* [Problem to work on]
Your answer should consist solely of the lines from the first line of the data through the line with "Predicted complex (target, then", each reproduced exactly.

* [Dataset records]

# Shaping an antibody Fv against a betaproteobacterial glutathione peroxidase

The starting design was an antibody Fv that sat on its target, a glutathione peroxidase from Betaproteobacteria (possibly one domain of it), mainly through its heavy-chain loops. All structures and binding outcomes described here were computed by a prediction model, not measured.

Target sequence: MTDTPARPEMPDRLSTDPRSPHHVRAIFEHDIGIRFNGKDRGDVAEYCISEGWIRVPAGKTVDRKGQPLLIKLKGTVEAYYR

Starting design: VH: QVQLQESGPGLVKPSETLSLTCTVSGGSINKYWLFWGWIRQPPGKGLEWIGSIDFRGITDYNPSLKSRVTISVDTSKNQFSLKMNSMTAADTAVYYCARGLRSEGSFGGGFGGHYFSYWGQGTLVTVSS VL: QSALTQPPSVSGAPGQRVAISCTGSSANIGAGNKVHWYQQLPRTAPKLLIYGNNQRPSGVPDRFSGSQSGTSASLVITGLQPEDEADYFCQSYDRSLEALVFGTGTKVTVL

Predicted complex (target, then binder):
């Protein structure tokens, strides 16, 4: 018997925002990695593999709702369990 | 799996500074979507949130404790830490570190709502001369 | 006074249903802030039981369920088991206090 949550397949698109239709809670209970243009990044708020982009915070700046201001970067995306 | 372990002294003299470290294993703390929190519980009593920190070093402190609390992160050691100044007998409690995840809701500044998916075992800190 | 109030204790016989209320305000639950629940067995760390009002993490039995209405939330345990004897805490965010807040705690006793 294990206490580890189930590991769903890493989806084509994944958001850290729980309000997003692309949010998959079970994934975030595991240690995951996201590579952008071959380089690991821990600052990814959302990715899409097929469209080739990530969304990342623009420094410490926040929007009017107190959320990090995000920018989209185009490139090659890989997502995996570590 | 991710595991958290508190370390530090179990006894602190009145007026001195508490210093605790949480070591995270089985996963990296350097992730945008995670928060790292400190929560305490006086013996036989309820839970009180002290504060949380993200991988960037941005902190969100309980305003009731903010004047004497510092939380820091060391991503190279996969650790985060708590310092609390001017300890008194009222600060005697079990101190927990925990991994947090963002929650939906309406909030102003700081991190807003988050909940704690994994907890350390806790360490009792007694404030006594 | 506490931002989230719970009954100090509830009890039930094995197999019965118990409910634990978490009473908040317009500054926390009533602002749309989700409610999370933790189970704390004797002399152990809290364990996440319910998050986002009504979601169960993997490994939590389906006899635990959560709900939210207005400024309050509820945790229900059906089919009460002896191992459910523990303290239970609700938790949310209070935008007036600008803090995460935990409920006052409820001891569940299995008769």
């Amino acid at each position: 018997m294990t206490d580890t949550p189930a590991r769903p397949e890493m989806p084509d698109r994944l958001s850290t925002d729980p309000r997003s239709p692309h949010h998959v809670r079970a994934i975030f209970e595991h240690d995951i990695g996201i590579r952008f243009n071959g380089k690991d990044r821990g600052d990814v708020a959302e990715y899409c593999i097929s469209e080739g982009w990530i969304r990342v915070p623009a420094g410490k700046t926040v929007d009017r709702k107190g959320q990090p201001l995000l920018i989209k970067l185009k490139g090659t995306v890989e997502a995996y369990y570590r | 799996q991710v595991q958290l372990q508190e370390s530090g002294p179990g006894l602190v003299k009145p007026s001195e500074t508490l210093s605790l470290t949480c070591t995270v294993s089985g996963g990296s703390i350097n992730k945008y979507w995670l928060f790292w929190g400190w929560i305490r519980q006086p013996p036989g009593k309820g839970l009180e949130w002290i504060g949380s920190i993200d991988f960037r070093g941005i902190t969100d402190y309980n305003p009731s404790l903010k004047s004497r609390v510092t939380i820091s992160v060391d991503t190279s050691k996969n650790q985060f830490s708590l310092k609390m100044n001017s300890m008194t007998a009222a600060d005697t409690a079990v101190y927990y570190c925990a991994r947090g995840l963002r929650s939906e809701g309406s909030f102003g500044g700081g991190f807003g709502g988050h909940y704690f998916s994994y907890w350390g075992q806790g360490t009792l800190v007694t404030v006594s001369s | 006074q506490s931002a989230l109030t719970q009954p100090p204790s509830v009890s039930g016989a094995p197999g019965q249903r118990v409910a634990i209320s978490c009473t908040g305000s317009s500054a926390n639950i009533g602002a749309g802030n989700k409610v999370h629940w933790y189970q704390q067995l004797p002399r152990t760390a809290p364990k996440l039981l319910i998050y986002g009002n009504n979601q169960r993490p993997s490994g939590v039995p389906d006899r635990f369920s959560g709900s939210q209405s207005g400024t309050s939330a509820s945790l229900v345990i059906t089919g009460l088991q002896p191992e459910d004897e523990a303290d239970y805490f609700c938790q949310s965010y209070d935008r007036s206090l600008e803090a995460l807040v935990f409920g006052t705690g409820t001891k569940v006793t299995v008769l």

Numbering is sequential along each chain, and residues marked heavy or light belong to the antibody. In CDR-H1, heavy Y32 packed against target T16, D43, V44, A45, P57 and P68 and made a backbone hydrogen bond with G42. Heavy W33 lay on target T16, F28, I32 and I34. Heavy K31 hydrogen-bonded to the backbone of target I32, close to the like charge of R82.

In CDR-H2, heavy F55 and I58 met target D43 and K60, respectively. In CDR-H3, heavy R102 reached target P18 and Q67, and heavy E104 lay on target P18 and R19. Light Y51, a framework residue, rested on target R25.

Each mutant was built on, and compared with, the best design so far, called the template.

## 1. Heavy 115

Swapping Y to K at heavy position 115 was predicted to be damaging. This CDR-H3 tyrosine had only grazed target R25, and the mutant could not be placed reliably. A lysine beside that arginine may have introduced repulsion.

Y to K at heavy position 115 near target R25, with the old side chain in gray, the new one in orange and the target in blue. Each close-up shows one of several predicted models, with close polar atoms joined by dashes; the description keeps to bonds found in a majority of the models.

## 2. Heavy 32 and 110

* [Output]
# Shaping an antibody Fv against a betaproteobacterial glutathione peroxidase

The starting design was an antibody Fv that sat on its target, a glutathione peroxidase from Betaproteobacteria (possibly one domain of it), mainly through its heavy-chain loops. All structures and binding outcomes described here were computed by a prediction model, not measured.

Target sequence: MTDTPARPEMPDRLSTDPRSPHHVRAIFEHDIGIRFNGKDRGDVAEYCISEGWIRVPAGKTVDRKGQPLLIKLKGTVEAYYR

Starting design: VH: QVQLQESGPGLVKPSETLSLTCTVSGGSINKYWLFWGWIRQPPGKGLEWIGSIDFRGITDYNPSLKSRVTISVDTSKNQFSLKMNSMTAADTAVYYCARGLRSEGSFGGGFGGHYFSYWGQGTLVTVSS VL: QSALTQPPSVSGAPGQRVAISCTGSSANIGAGNKVHWYQQLPRTAPKLLIYGNNQRPSGVPDRFSGSQSGTSASLVITGLQPEDEADYFCQSYDRSLEALVFGTGTKVTVL

Predicted complex (target, then binder):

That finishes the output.